Hair gives rise to complex emotions. A healthy head of hair can symbolise power, youth and virility; forcibly cutting or shaving someone’s hair can be seen as an act of violation. Hair is the stuff of folklore, fantasy and fetish. In the fairytale, Rapunzel lets down her hair to escape imprisonment; in the biblical story, Delilah cuts Samson’s hair to deprive him of his strength.
There’s no doubt that hair is entwined within our culture, traditions and history. Yet few could begin to guess at the hidden life of hair in the world today. Anthropologist Emma Tarlo has spent three years following the trail of human hair as it winds around the globe as part of a billion-dollar industry that produces not only wigs and hair extensions but also fertilisers, cosmetics, pet foods and even artworks. In Entanglement, she unravels a story that is by turns surprising, unsettling and disturbing but never anything less than absorbing.
The market for human hair goes back a long way. In the 19th century, peasants across Europe sold their own and their children’s hair at markets to eke out slender incomes. At auctions in France, girls were displayed on platforms and their long hair was sold to the highest bidder before being shorn on the spot. In Britain, pedlars visited country fairs to persuade young girls to part with their locks in exchange for trinkets. The harvested hair was then fashioned into wigs and hairpieces to be sold to wealthy customers in shops in Paris, London and New York. Today hair is still predominantly sourced from the poor to provide embellishments for the rich, yet the centre of trade has switched from West to East.
Much of the most highly prized hair today comes from Hindu temples in south India, where men, women and children converge to have their heads shaved as an act of devotion. This ‘temple hair’ is sorted by hand, then sold to raise funds for social and welfare projects; one temple clearing house raises £20 million a year from hair sales.

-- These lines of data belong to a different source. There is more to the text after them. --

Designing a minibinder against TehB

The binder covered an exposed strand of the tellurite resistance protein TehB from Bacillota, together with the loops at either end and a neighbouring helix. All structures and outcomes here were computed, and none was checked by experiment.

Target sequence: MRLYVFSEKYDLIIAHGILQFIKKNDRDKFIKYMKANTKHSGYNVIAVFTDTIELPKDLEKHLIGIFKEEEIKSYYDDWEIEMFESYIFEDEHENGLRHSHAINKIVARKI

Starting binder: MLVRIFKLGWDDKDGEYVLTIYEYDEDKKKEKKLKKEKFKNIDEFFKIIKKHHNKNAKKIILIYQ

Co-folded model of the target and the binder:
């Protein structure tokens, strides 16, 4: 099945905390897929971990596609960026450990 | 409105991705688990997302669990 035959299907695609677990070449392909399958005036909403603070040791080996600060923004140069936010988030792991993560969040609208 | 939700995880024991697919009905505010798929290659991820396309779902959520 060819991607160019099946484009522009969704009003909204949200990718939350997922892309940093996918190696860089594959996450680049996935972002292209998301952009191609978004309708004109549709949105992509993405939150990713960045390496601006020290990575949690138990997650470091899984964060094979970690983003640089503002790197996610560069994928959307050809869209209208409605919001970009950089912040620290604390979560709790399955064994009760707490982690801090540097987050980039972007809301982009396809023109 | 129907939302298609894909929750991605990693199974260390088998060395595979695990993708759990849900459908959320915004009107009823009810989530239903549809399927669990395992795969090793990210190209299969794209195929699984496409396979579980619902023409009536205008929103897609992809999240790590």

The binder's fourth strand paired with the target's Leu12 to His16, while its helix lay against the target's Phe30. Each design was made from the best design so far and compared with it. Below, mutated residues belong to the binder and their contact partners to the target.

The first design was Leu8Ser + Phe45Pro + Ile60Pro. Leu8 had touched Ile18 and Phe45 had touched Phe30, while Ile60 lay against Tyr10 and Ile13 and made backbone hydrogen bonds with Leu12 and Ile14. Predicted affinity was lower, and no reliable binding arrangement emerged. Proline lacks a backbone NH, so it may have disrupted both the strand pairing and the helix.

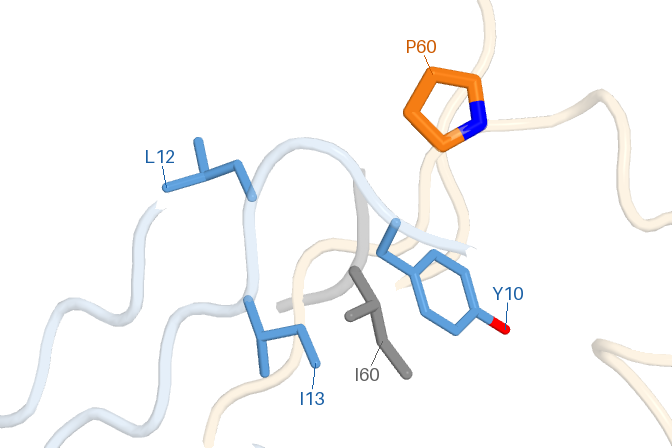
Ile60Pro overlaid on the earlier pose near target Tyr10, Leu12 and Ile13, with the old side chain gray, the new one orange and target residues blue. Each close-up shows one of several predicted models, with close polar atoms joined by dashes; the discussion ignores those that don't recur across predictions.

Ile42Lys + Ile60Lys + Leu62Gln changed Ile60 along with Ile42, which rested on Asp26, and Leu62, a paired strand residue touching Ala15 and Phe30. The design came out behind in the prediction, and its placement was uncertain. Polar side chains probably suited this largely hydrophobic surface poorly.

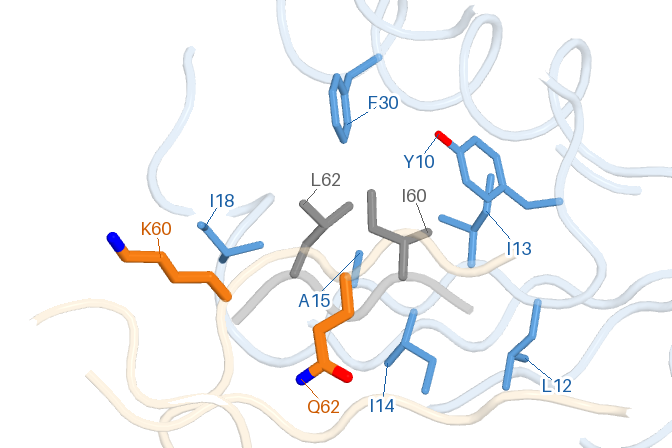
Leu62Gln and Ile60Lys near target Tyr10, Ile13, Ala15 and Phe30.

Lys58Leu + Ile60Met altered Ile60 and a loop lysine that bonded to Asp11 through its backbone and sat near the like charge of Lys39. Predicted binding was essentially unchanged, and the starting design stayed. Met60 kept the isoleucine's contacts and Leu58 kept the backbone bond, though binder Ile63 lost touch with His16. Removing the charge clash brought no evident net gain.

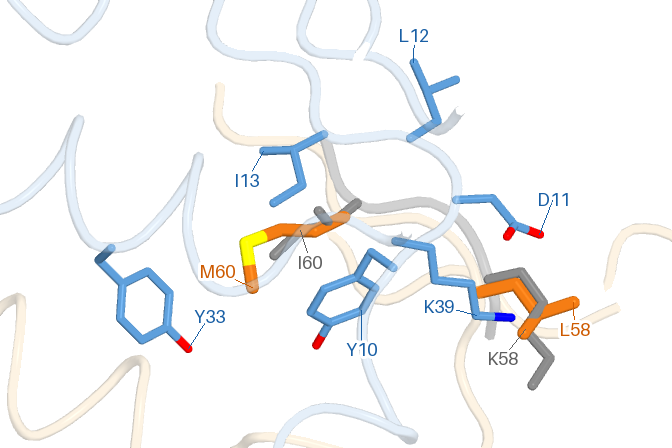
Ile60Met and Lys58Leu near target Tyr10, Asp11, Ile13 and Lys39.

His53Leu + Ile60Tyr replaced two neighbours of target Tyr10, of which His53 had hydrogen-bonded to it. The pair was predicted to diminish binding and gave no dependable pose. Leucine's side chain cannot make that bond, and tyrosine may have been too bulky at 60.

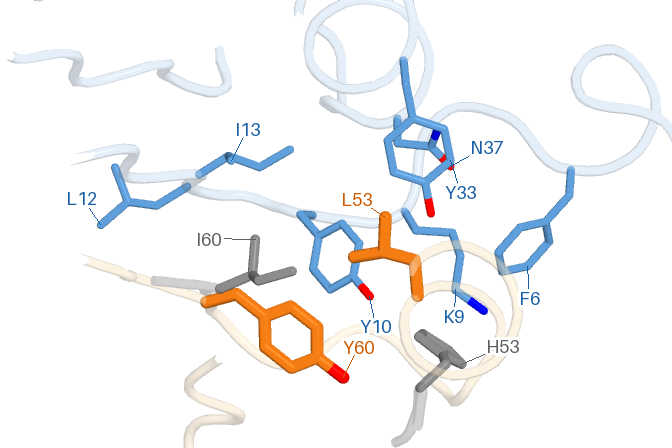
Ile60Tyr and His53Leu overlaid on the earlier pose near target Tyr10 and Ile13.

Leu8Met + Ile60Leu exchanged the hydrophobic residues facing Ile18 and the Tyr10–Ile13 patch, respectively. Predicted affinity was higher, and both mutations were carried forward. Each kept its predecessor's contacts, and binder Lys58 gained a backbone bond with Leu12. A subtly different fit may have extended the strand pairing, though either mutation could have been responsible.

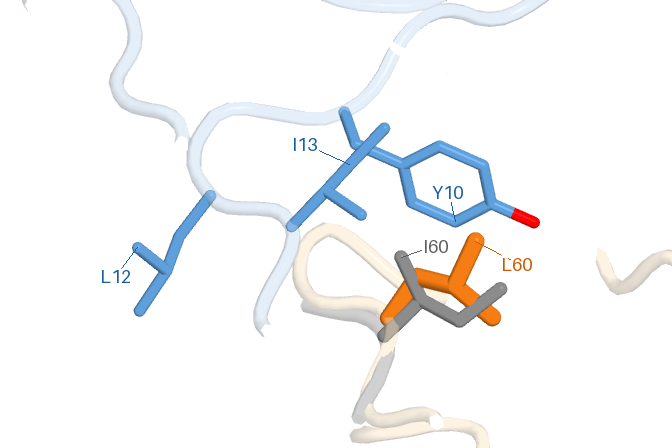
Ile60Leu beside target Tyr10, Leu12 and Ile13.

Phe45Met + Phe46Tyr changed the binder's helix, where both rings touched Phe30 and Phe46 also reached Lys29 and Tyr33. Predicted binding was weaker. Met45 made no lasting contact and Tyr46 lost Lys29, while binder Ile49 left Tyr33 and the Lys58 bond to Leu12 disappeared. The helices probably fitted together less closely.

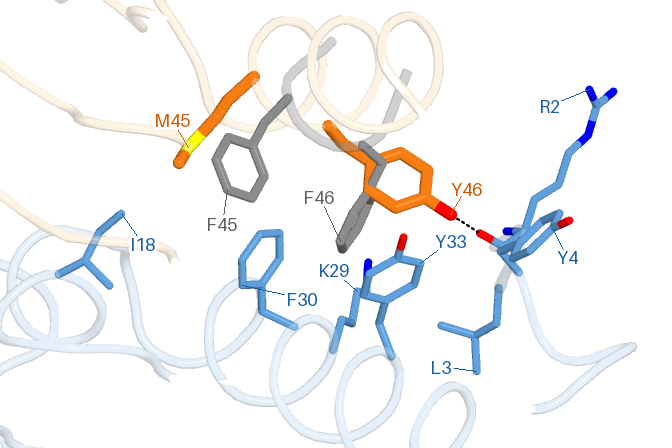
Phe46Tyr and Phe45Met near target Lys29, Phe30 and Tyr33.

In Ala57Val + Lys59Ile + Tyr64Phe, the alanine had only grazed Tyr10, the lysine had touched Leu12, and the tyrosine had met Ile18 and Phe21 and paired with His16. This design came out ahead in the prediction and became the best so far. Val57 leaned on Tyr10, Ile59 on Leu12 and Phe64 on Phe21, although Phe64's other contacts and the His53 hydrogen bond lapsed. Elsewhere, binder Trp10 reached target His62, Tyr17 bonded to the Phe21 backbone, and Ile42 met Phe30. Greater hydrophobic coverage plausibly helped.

Most hair from India, along with hair collected in Myanmar and Bangladesh, is sent to huge factories in China, where it is bleached or dyed a spectrum of hues from blonde to brown, is curled, crinkled or relaxed and is then crafted into a dizzying range of wigs or packaged for hair extensions. China is the world’s biggest exporter of wigs and extensions made from both human and synthetic hair. One city, Xuchang, has so many factories devoted to hair processing that it is known as Hair City.
Most wigs and hair goods are exported to America, Europe and Africa. A curly blonde wig on sale in London or New York may well have started life as straight black hair clipped in India. But demand for wigs and hairpieces is so great that supplies are supplemented by waste hair salvaged from combings in south and southeast Asia. Balls of discarded hair are collected by pedlars going from door to door by bicycle or boat in Myanmar, Bangladesh and India and then laboriously disentangled, sorted into lengths and packaged by villagers paid about £1 a day. A single wig may, therefore, contain hair collected from hundreds of heads.

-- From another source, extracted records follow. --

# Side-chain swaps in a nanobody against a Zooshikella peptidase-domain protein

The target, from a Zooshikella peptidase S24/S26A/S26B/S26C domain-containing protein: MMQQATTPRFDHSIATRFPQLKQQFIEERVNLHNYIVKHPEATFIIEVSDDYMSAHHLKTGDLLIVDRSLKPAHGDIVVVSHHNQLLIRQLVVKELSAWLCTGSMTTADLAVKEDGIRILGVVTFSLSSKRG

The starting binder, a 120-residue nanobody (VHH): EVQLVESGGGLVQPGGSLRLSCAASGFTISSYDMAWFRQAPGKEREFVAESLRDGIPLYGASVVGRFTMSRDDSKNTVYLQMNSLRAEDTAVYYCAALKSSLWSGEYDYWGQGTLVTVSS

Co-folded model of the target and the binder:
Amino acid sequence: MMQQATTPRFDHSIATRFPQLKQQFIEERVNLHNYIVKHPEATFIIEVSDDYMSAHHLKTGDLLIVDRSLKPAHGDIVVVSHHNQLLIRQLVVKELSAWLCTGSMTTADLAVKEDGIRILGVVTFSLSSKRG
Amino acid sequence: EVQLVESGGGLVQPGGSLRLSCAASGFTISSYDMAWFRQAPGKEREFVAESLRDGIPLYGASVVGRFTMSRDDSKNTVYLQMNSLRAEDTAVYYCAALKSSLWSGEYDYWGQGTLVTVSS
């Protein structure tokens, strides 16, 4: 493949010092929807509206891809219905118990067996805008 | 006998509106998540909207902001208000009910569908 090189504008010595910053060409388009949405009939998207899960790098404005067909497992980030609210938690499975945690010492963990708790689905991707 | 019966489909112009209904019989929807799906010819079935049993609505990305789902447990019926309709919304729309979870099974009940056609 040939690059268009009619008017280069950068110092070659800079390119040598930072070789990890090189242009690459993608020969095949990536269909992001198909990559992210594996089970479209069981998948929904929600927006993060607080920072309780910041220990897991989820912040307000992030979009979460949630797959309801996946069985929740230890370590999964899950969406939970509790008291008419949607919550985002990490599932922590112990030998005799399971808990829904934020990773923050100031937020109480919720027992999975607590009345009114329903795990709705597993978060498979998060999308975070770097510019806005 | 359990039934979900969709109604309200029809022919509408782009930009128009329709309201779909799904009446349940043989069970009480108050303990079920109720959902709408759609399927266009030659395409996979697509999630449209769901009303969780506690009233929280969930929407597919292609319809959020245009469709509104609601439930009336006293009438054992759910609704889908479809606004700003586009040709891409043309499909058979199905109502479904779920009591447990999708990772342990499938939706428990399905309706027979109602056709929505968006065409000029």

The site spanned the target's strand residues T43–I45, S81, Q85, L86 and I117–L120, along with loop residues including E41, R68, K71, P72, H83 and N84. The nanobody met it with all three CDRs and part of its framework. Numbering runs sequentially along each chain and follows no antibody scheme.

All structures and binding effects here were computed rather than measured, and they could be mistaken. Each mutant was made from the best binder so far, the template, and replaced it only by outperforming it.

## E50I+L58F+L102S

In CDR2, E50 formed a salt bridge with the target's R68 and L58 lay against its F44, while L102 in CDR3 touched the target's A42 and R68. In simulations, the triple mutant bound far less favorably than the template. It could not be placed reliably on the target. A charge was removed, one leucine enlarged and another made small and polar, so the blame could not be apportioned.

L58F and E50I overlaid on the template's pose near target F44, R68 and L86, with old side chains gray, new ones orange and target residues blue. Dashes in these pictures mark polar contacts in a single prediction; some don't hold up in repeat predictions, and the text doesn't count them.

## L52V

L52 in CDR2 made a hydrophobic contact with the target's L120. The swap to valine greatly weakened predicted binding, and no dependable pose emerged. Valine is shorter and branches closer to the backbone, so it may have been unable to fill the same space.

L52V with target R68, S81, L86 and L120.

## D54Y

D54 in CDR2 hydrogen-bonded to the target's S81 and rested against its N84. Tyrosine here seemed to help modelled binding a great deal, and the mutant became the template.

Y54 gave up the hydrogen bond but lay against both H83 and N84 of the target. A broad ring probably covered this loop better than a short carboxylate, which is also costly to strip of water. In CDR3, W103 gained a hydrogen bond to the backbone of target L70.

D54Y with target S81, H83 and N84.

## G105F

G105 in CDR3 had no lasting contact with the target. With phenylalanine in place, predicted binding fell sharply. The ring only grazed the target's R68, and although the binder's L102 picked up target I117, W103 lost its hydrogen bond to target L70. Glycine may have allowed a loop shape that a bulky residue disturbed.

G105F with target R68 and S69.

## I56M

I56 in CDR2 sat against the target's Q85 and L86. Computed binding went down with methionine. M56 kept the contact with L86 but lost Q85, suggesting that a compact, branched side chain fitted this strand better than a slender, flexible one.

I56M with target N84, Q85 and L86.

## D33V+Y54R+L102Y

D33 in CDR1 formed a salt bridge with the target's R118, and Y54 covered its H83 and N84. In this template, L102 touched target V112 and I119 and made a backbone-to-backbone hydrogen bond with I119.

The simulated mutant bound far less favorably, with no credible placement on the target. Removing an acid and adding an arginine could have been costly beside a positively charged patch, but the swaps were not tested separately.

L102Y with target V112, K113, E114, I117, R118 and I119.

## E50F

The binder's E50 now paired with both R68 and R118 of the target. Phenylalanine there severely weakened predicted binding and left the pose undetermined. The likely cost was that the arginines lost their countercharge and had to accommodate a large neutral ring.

Unpicking all this, Tarlo travels the globe to meet the pilgrims, barbers, peasants, factory workers and entrepreneurs involved in the making of wigs and hairpieces, as well as the traders and customers who make the commodity such big business. In this lucrative and unregulated market, exploitation, corruption and crime are rife. Hair sold as ‘Russian blonde’ may well be bleached Indian hair packaged in China, while products labelled ‘100% human hair’ often contain animal or synthetic fibres. And despite the interlocking trade connections, cultural differences can sometimes come to the fore. When the US banned the import of ‘communist hair’ from China in 1966, production switched wholesale to Hong Kong; in 2004 many New York wig suppliers went bust when a prominent Jerusalem rabbi declared a ban on Indian ‘temple hair’.
Although it may seem an unsavoury, even seedy industry, Tarlo makes no moral judgements. Approaching the subject with cultural sensitivity and scientific curiosity, she talks to Orthodox Jewish women in Golders Green salons who pay large sums to cover their own hair with wigs (sheitels) made from other people’s hair, as well as to women who have lost hair as a result of cancer or alopecia. Visiting hair fairs in America and salons in Senegal, she explores the debate among black women who spend fortunes straightening, braiding and supplementing their own hair in the face of opponents who champion the ‘natural hair’ movement.
Rather than taking a strict chronological or geographical route, the book meanders from one country to another, weaving in history, politics and science in an interlocking, mesmerising narrative that seems wholly appropriate to the subject.